A Different Perspective

Investors in Federal Realty Investment Trust had a tough year, with a total loss of 3.9% (including dividends) , against a market gain of about 20%. However, keep in mind that even the best stocks will sometimes underperform the market over a twelve month period. On the bright side, long term shareholders have made money, with a gain of 0.5% per year over half a decade. If the fundamental data continues to indicate long term sustainable growth, the current sell-off could be an opportunity worth considering. Keeping this in mind, a solid next step might be to take a look at Federal Realty Investment Trust’s dividend track record. This free interactive graph is a great place to start.

We will like Federal Realty Investment Trust better if we see some big insider buys. While we wait, check out this free list of growing companies with considerable, recent, insider buying.
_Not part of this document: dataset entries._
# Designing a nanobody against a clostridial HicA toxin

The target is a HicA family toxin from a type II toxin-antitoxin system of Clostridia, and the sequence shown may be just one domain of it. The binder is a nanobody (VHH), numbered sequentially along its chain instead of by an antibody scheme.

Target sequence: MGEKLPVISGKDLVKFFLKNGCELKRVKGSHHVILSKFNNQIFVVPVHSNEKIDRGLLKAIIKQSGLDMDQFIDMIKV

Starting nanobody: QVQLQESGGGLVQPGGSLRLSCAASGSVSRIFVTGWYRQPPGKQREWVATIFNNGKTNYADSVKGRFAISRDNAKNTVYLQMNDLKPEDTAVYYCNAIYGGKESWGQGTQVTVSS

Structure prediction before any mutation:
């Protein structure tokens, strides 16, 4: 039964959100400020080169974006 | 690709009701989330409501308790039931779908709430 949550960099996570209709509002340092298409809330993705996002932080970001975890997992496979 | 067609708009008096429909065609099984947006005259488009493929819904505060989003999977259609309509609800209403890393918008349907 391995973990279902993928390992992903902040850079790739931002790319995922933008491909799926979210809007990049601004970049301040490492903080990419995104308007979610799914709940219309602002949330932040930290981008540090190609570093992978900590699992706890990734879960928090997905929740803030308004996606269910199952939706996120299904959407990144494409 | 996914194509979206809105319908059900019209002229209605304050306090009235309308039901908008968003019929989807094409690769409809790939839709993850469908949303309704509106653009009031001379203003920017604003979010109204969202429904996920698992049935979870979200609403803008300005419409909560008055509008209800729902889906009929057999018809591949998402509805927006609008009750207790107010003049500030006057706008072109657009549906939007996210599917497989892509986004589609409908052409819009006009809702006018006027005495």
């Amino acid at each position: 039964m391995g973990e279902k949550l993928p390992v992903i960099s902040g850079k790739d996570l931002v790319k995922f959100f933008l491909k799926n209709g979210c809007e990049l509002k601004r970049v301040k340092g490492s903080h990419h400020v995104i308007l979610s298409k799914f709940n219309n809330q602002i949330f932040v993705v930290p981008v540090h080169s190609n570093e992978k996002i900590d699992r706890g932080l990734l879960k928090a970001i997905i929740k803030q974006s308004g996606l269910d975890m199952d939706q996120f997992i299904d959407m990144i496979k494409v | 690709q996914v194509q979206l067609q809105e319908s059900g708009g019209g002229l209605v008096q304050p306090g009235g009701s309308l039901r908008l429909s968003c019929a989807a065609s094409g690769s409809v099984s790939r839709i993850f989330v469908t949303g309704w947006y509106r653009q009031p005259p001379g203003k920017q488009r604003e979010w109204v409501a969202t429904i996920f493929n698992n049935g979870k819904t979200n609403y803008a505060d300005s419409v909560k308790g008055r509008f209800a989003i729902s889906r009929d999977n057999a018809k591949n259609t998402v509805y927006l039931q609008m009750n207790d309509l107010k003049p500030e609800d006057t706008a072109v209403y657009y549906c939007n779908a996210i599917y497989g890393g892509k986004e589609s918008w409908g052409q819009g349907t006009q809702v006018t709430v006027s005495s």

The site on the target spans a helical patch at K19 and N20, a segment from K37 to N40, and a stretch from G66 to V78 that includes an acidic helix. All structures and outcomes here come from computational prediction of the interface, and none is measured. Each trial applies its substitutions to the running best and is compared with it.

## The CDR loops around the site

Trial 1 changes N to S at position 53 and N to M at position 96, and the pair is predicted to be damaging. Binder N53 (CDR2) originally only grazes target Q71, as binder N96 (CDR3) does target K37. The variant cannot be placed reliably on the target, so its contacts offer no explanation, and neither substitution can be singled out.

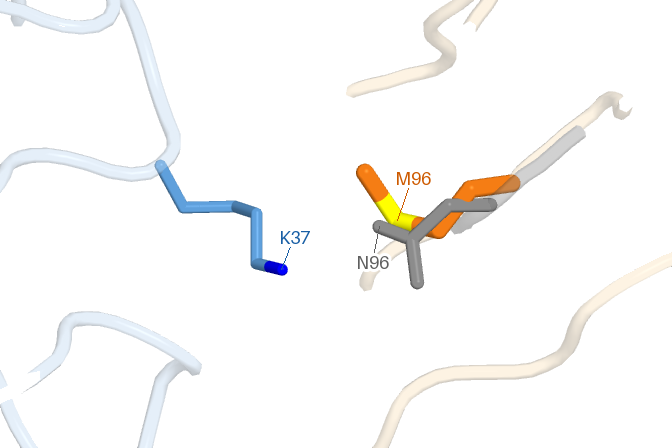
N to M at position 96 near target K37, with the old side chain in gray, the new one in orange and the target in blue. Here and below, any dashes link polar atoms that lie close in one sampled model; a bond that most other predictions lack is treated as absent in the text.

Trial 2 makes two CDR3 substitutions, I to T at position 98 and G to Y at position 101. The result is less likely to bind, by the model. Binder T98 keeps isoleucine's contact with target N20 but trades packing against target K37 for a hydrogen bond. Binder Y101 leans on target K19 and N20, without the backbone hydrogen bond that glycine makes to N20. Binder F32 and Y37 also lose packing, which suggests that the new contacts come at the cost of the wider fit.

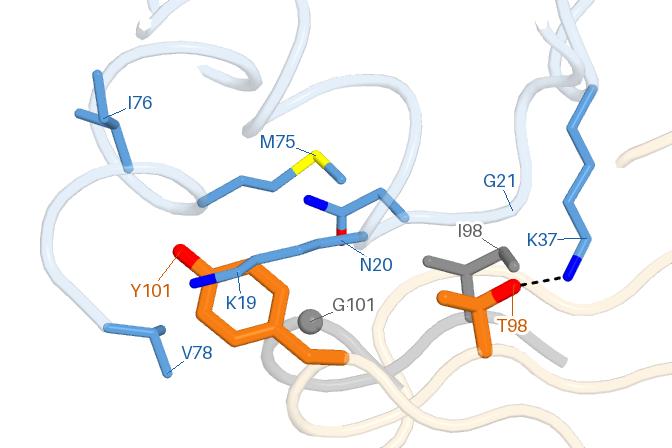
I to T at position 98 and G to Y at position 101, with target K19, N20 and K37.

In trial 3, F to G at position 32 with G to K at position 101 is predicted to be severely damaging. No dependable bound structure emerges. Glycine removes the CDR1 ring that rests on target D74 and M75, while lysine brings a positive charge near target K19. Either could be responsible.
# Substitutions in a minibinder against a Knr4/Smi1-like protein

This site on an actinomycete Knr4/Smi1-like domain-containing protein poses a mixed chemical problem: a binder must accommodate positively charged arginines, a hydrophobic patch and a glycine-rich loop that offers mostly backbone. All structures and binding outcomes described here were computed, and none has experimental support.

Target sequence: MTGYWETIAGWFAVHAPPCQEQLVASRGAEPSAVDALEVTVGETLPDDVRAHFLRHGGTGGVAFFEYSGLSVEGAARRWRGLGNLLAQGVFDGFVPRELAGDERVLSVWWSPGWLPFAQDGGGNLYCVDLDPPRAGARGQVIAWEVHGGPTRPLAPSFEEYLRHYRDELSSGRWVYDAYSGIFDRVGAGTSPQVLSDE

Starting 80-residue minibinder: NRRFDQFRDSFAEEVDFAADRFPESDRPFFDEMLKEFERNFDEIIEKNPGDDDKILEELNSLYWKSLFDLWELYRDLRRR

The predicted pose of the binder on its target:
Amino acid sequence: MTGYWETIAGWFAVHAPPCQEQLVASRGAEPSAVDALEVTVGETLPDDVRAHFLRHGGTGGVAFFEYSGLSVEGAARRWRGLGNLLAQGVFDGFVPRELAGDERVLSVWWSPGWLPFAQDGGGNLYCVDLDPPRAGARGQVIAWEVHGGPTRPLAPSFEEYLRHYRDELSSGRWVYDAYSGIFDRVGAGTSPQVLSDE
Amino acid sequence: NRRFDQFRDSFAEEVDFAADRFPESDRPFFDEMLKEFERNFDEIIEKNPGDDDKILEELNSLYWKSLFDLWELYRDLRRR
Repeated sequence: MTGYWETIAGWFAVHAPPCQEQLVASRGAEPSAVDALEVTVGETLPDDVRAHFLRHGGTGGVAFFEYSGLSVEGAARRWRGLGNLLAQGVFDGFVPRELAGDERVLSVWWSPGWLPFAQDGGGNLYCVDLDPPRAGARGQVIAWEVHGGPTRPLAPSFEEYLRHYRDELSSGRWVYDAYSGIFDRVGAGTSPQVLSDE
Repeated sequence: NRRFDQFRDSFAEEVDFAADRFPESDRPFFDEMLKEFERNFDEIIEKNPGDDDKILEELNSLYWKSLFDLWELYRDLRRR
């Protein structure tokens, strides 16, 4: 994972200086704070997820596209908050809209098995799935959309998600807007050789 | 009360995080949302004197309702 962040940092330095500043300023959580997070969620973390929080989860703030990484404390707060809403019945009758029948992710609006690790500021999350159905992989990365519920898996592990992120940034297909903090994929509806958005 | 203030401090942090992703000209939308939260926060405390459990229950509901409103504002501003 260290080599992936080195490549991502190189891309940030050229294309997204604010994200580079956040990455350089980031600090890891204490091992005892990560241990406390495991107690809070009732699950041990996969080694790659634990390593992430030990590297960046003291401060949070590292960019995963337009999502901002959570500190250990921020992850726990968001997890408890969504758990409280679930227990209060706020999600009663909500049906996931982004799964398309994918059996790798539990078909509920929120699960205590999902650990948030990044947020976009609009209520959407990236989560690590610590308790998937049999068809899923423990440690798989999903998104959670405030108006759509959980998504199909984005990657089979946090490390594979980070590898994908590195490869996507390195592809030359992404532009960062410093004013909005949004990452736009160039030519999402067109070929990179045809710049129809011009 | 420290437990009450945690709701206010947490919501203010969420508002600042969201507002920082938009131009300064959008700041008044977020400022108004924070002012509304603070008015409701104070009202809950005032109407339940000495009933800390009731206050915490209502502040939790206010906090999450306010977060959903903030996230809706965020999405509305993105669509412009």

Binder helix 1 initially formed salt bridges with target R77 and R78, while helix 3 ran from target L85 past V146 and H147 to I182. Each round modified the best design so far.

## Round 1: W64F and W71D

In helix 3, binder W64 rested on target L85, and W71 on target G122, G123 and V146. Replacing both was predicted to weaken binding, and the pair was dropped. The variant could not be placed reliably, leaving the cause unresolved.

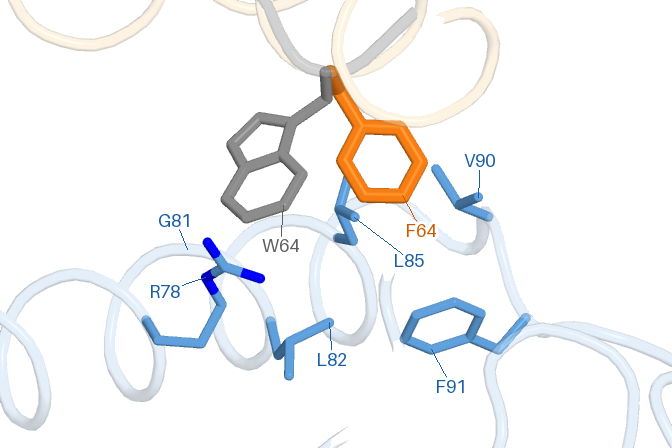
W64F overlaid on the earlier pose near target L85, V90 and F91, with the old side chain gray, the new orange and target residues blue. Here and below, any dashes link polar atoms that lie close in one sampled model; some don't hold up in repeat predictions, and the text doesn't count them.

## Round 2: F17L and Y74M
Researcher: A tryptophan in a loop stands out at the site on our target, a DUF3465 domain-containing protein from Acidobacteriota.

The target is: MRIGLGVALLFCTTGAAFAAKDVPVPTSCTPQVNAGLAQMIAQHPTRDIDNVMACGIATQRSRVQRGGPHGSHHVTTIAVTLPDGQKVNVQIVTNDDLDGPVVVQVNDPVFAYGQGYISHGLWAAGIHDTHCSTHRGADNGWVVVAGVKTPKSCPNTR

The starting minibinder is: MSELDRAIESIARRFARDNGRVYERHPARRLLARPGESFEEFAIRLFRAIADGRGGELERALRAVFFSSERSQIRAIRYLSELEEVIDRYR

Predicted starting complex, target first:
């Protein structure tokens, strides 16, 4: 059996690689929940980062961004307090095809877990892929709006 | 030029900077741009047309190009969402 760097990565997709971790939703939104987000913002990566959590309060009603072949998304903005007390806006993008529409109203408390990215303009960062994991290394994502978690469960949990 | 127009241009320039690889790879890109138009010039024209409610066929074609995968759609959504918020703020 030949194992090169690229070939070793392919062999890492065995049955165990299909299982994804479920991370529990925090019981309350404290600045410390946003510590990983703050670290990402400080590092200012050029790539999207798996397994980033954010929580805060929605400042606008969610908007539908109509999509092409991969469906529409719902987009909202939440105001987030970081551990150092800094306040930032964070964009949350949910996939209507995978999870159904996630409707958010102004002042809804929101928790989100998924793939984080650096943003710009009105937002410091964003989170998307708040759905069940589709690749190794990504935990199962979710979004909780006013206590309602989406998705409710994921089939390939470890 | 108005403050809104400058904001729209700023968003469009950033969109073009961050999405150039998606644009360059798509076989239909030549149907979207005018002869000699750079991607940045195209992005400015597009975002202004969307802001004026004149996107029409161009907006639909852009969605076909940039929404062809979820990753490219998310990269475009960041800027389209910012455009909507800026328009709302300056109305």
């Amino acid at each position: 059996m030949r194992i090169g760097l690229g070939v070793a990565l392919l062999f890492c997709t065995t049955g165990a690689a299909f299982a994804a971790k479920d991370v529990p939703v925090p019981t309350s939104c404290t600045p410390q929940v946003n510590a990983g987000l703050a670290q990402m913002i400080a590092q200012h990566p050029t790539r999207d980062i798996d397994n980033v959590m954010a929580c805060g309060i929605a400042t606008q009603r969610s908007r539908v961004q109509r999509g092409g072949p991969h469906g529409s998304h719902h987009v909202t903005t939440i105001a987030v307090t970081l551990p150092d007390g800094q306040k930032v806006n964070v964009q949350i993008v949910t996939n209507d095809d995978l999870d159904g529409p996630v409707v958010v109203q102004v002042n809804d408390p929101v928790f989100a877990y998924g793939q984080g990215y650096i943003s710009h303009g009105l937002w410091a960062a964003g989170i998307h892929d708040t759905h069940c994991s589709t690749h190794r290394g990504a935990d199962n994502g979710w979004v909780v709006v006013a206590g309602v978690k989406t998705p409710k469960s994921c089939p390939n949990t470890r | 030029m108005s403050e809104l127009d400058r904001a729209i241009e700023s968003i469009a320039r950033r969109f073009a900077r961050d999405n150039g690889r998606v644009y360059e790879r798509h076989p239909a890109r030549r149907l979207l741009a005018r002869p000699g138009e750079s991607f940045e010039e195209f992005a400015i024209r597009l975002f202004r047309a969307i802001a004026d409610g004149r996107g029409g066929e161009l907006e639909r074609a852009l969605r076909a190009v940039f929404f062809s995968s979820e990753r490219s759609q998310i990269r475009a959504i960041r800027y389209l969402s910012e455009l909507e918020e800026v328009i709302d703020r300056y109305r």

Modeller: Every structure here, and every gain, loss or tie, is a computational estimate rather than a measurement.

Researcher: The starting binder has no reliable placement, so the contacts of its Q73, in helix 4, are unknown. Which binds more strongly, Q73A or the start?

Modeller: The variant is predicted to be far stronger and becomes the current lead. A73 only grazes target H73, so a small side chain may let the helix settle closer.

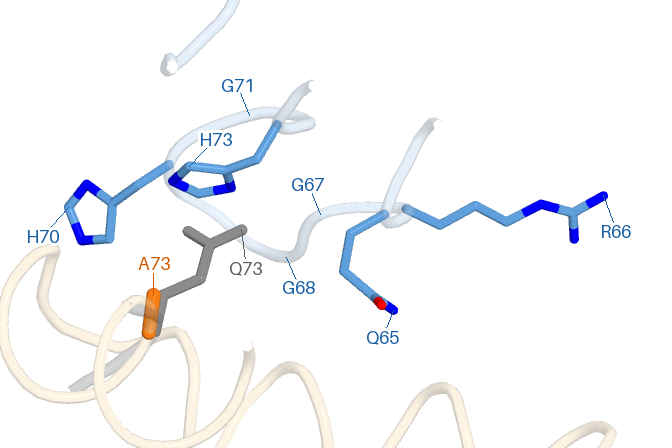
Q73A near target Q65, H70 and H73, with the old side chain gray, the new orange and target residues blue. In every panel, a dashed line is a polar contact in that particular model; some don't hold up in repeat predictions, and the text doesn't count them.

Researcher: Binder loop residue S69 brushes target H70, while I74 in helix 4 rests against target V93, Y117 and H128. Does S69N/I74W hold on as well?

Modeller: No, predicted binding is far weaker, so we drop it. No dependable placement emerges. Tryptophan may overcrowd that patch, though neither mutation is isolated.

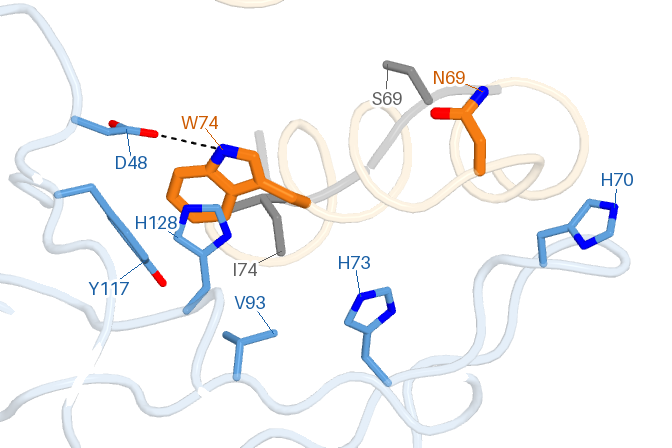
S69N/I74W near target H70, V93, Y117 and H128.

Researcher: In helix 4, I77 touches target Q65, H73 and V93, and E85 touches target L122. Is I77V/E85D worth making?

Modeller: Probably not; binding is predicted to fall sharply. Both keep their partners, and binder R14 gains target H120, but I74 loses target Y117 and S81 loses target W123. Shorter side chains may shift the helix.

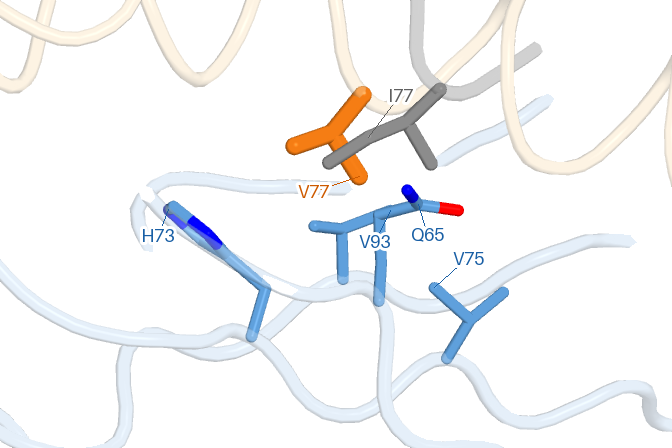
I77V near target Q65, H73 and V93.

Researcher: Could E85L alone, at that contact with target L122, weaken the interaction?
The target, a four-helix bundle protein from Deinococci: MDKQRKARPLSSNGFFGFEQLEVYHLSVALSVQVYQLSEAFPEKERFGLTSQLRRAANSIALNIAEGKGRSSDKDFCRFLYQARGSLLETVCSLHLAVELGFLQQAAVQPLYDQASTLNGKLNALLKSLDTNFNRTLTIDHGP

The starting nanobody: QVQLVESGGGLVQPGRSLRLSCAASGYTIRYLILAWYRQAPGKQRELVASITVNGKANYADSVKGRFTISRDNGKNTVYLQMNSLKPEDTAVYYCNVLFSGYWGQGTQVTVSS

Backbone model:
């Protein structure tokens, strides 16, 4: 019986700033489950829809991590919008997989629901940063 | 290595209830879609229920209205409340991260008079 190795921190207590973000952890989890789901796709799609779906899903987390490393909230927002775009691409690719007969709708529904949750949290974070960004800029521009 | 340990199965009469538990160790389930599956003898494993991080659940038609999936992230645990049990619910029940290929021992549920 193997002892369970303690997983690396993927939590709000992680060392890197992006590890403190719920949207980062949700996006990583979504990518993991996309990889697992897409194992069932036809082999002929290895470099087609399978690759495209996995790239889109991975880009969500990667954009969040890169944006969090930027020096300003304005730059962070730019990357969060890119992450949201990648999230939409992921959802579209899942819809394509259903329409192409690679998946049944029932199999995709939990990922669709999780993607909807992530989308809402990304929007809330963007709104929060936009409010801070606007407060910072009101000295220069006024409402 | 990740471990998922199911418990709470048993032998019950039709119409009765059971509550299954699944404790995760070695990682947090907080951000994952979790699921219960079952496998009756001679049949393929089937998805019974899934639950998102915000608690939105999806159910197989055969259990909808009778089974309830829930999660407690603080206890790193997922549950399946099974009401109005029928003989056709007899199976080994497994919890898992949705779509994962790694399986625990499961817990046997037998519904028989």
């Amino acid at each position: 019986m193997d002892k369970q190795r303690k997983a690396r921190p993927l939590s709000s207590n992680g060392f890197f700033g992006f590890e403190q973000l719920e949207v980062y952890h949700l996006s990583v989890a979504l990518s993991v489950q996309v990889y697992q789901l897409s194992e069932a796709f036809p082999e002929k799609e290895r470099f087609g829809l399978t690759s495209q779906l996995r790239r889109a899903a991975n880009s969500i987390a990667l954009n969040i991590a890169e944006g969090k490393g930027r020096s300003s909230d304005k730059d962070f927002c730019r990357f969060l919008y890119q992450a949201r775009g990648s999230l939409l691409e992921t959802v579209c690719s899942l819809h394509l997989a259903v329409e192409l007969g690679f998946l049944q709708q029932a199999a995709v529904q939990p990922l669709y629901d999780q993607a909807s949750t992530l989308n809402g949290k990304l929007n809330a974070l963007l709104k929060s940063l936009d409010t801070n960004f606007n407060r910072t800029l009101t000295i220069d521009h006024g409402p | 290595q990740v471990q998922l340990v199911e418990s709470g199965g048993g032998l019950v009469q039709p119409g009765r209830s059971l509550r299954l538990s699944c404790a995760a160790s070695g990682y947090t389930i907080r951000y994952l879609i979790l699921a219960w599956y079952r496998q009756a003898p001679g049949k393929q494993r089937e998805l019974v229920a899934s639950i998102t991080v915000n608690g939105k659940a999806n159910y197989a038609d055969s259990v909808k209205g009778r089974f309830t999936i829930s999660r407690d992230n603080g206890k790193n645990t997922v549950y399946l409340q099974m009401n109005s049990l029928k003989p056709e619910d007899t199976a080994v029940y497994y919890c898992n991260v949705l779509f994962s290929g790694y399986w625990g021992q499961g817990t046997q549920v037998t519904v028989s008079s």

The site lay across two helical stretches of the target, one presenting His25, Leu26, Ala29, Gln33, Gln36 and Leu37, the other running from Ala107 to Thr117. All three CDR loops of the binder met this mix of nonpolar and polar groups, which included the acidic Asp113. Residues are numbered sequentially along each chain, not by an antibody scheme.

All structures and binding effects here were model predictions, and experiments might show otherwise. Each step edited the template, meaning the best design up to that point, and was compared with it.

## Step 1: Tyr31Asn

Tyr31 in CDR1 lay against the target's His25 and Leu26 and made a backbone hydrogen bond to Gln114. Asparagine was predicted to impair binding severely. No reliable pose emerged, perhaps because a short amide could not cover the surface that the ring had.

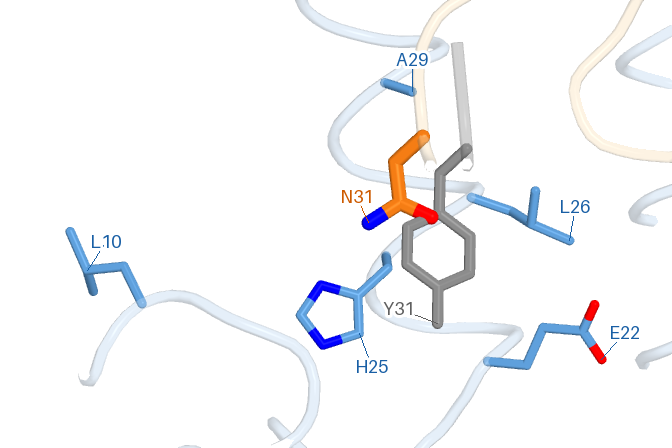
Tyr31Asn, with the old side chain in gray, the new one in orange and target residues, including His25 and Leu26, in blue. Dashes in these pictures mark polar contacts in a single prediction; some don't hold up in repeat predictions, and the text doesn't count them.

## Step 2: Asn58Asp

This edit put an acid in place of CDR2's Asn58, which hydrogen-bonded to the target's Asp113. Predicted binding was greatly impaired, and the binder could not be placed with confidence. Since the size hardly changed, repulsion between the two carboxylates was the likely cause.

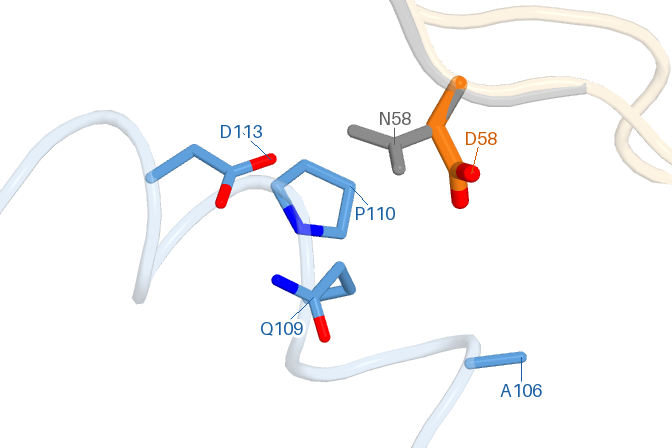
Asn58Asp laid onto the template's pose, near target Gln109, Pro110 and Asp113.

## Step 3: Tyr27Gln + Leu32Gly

Please note, the market returns quoted in this article reflect the market weighted average returns of stocks that currently trade on US exchanges.

If you spot an error that warrants correction, please contact the editor at editorial-team@simplywallst.com. This article by Simply Wall St is general in nature. It does not constitute a recommendation to buy or sell any stock, and does not take account of your objectives, or your financial situation. Simply Wall St has no position in the stocks mentioned.

We aim to bring you long-term focused research analysis driven by fundamental data. Note that our analysis may not factor in the latest price-sensitive company announcements or qualitative material. Thank you for reading.